Van Ness–UDC station is a Washington Metro station serving the Forest Hills and North Cleveland Park neighborhoods of Washington, D.C., United States. The island platformed station was opened on December 5, 1981, and is operated by the Washington Metropolitan Area Transit Authority (WMATA). Providing service for the Red Line, the station is on the 4200 block of Connecticut Avenue NW, with exits on either side of the street. The station is also close to the University of the District of Columbia (UDC), as well as to both Howard University School of Law and the Edmund Burke School.

== Station layout ==
Van Ness–UDC station is the northernmost station in the tunnel beneath Connecticut Avenue, one of Washington's busiest thoroughfares. After northbound trains leave the station, the tunnel shifts westwards underneath Yuma Street and at the next station, Tenleytown–AU, the tunnel then parallels the route of Wisconsin Avenue into Maryland.

Architecturally, Van Ness–UDC is similar to other stations along the underground stretch of the Red Line between Woodley Park and Medical Center. Because of the high cost of the four-coffer waffle design and the relative large depth of these stations, pre-fabricated concrete segments were shipped to the construction site and placed together to form the structure of the station. This resulted in what is now known as the "Arch I" station design of the Washington Metro.

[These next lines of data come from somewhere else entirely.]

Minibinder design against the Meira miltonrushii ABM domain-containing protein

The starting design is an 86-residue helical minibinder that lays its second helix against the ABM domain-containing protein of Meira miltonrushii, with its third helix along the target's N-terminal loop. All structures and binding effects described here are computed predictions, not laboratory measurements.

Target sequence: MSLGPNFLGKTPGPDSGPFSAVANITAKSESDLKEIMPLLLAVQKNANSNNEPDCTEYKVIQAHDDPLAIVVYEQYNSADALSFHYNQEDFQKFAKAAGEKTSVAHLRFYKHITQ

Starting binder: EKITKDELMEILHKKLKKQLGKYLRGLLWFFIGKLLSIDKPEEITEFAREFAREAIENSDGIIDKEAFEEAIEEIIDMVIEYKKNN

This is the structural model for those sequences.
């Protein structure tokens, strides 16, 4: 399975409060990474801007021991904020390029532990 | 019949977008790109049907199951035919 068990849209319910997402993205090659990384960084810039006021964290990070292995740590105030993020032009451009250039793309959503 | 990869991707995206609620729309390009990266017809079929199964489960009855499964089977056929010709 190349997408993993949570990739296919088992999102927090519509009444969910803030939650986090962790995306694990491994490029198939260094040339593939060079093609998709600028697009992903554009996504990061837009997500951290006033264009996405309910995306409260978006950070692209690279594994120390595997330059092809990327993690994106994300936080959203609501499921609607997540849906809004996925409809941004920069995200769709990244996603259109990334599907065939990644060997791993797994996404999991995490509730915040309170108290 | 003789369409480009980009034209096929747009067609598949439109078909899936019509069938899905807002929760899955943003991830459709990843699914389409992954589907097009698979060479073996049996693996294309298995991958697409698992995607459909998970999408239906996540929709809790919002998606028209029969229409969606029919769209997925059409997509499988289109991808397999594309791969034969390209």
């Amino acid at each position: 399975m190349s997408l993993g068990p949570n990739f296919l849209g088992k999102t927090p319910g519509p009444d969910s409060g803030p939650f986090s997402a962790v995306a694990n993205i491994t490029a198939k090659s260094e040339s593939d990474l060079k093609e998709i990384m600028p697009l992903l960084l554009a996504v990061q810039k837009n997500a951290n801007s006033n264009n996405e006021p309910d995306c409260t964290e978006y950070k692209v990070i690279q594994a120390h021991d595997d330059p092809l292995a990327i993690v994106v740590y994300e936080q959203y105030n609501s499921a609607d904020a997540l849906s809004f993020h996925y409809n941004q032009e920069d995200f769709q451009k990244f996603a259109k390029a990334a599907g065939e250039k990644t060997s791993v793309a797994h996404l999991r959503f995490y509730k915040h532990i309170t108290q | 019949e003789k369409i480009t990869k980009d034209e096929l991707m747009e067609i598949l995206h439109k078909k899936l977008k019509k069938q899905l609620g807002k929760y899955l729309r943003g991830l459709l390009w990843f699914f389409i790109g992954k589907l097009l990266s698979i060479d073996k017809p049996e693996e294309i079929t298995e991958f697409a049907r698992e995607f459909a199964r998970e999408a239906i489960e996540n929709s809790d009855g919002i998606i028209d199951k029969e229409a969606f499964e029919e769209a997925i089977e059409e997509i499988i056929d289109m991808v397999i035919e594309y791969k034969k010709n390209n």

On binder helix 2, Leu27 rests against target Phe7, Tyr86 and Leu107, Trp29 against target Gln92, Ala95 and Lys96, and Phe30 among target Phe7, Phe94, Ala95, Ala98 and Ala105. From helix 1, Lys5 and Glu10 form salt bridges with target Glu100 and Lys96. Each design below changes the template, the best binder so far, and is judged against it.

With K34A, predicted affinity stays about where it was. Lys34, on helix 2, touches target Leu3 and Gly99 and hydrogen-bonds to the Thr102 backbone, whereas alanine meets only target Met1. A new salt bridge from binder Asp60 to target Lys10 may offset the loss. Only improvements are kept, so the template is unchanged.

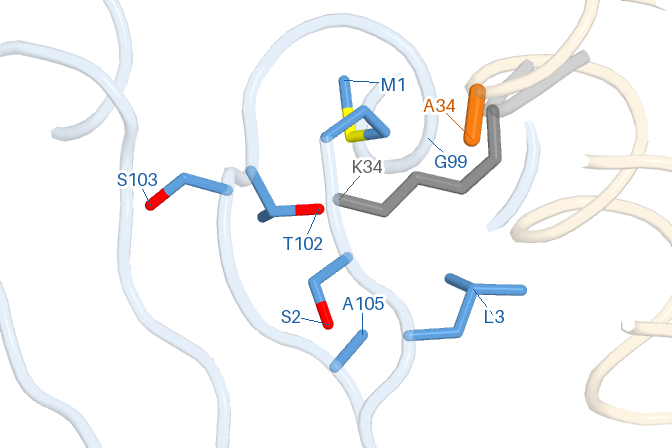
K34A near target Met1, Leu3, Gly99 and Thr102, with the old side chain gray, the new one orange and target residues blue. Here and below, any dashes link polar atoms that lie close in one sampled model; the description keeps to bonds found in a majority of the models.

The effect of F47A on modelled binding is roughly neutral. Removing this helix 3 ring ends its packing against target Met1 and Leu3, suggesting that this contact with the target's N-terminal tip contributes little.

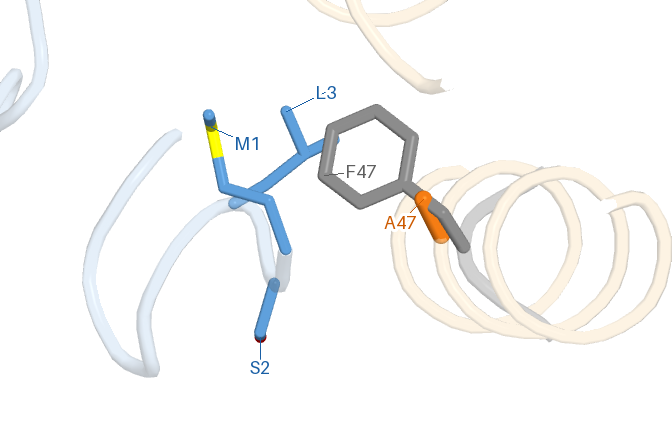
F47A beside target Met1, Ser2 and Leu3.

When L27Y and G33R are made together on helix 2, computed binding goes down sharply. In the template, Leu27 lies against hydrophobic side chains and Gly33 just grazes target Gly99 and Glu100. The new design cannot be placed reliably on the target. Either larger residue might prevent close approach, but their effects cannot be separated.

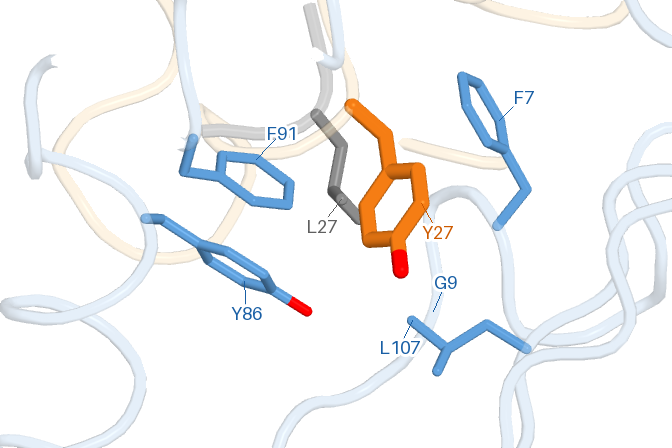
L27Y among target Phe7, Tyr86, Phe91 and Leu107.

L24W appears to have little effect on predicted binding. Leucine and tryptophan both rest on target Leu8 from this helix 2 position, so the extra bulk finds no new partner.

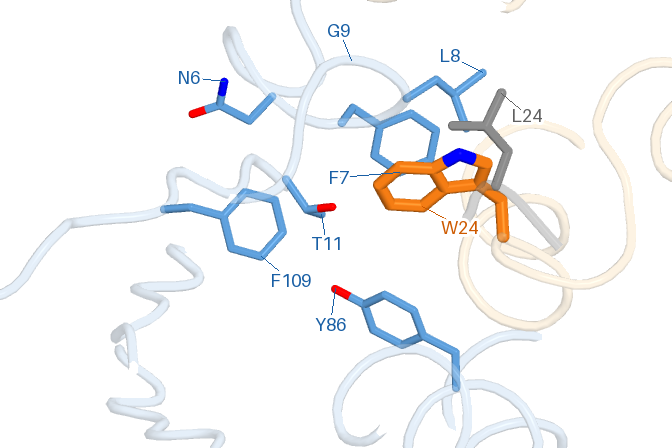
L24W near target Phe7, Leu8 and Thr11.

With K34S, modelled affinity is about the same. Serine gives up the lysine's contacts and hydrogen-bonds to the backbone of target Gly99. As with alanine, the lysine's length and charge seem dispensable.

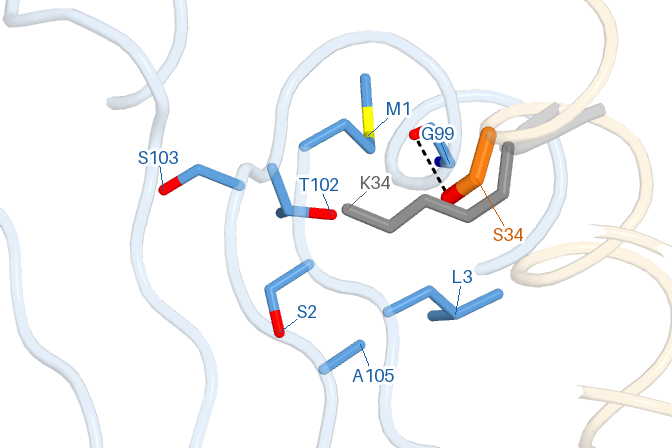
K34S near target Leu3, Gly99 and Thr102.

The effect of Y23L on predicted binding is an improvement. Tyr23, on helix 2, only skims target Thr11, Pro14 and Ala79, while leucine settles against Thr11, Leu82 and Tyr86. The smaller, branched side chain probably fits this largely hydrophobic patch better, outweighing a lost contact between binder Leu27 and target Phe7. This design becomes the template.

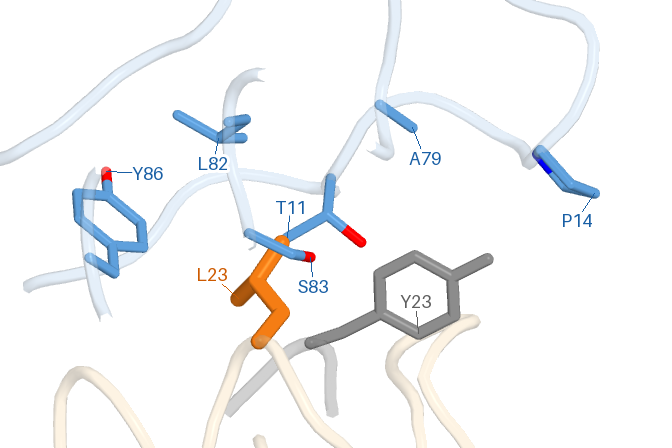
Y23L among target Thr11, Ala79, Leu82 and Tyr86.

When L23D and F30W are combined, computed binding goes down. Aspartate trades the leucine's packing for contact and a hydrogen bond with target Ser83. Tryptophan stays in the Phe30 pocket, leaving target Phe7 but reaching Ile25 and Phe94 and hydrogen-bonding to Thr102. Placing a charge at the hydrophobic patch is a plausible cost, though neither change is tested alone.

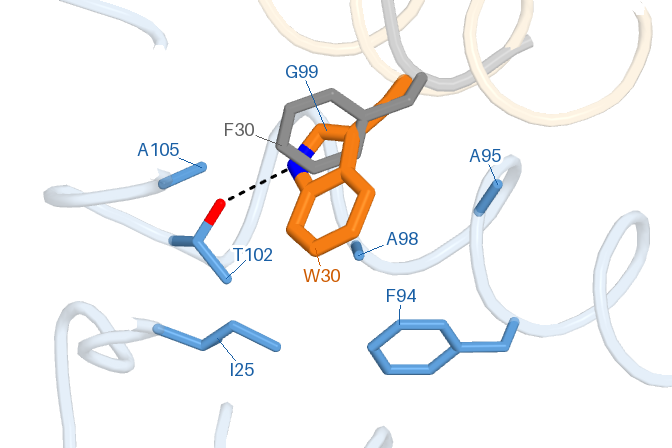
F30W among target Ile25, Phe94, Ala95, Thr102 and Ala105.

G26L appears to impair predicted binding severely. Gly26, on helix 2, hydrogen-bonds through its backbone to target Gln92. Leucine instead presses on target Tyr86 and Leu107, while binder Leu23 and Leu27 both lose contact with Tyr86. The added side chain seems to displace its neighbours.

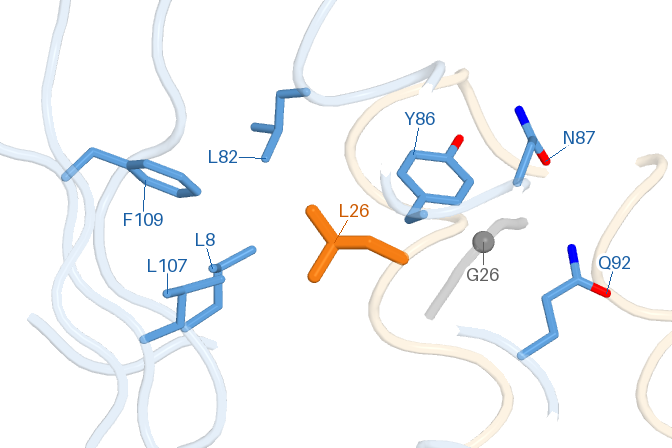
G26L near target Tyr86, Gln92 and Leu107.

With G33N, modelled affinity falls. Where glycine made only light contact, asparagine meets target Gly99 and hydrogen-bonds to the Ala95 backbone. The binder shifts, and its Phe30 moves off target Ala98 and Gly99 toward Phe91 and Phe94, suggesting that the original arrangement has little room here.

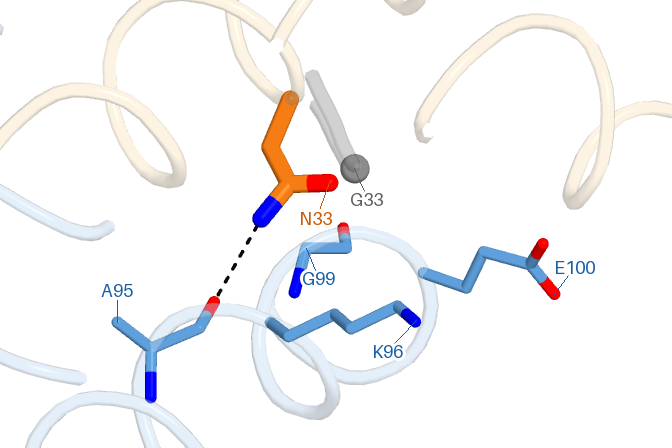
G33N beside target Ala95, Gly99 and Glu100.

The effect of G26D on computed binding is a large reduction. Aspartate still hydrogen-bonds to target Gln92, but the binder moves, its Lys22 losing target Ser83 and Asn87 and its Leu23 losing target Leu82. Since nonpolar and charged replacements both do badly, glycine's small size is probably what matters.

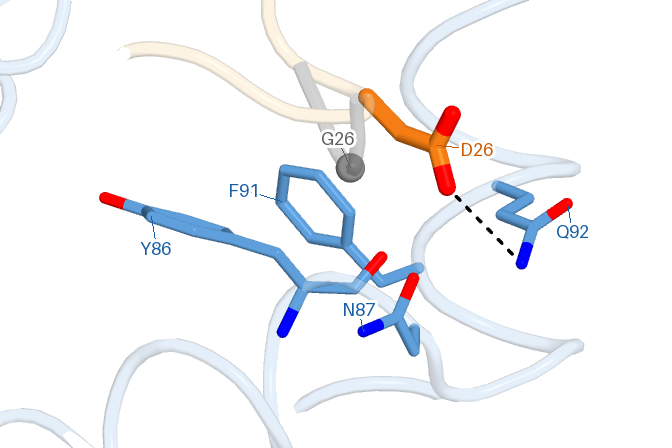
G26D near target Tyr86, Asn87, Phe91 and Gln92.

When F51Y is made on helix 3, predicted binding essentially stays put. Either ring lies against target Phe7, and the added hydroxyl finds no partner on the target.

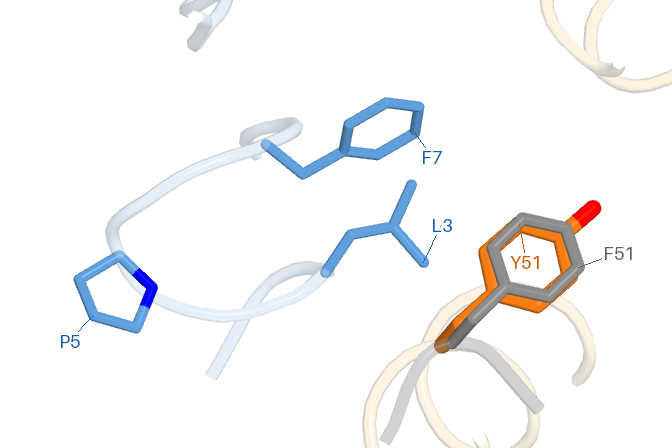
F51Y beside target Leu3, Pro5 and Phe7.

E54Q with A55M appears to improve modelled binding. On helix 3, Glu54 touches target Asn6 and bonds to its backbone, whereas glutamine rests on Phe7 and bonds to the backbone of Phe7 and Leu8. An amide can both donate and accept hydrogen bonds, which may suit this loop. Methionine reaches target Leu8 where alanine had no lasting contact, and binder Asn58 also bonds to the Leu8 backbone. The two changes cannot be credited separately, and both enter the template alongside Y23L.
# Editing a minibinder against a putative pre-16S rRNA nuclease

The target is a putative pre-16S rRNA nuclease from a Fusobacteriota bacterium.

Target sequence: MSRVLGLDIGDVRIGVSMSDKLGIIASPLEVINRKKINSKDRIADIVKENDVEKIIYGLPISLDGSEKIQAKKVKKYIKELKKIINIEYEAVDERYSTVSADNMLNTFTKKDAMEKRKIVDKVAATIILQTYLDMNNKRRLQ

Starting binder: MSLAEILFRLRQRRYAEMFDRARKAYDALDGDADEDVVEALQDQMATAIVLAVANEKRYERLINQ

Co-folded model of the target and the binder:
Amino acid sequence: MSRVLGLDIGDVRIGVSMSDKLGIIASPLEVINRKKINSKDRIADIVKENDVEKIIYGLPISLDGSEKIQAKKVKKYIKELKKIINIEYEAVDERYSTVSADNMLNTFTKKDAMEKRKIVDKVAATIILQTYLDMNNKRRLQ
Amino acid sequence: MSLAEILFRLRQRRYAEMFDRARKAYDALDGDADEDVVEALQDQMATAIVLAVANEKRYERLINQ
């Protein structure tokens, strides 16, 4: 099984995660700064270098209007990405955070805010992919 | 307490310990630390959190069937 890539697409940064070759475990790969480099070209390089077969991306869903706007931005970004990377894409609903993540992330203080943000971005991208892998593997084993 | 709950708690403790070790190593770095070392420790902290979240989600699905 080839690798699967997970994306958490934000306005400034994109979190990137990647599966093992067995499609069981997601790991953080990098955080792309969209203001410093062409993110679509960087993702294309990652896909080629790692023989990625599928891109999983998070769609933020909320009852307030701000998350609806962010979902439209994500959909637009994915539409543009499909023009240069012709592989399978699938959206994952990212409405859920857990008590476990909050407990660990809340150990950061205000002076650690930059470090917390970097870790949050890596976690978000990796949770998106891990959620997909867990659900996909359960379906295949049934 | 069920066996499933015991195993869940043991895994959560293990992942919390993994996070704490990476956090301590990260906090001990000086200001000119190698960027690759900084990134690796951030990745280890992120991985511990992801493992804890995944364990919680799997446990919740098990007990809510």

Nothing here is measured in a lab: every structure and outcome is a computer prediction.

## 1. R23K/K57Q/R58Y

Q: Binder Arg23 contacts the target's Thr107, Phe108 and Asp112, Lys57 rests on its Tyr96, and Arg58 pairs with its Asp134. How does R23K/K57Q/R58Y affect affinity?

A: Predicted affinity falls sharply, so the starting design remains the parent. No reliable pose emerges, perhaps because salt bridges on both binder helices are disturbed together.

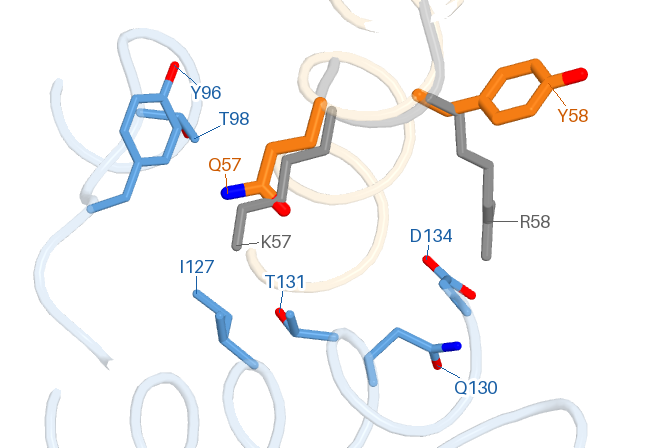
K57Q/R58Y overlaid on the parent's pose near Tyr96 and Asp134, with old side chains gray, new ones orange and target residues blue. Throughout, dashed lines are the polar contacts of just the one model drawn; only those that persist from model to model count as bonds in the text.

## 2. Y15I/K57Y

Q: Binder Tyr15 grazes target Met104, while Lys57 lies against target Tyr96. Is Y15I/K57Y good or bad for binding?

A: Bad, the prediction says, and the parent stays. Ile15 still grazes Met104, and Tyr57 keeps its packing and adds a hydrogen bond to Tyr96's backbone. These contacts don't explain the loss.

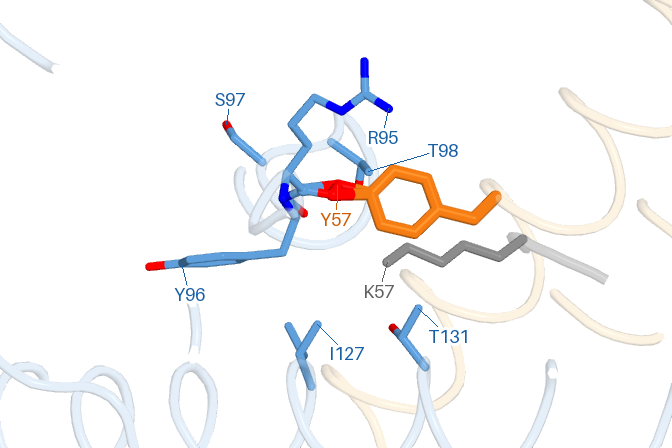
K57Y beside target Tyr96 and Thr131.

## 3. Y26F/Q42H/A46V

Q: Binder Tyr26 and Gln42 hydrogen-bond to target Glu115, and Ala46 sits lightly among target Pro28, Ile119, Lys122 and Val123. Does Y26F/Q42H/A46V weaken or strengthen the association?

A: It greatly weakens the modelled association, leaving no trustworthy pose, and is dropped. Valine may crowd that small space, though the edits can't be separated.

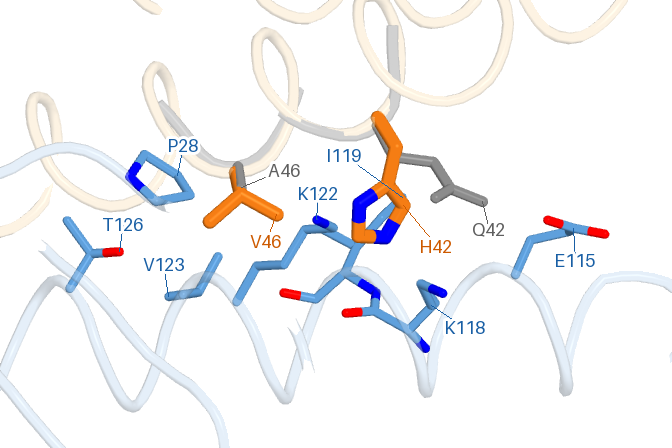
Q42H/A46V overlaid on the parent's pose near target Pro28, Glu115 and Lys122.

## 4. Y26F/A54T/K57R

Access to the station is provided by banks of escalators on either side of Connecticut Avenue, north of Veazey Terrace, which meet in an upper mezzanine and connect to a set of three long escalators to reach fare control. An elevator on the southwest corner of the intersection connects directly to the main mezzanine.

==History==
The station opened on December 5, 1981. Its opening coincided with the completion of 2.1 mi of rail northwest of the Dupont Circle station and the opening of the Cleveland Park and Woodley Park stations. It served as the northwestern terminus of the Red Line until the opening of an extension to the then-named Grosvenor station on August 25, 1984.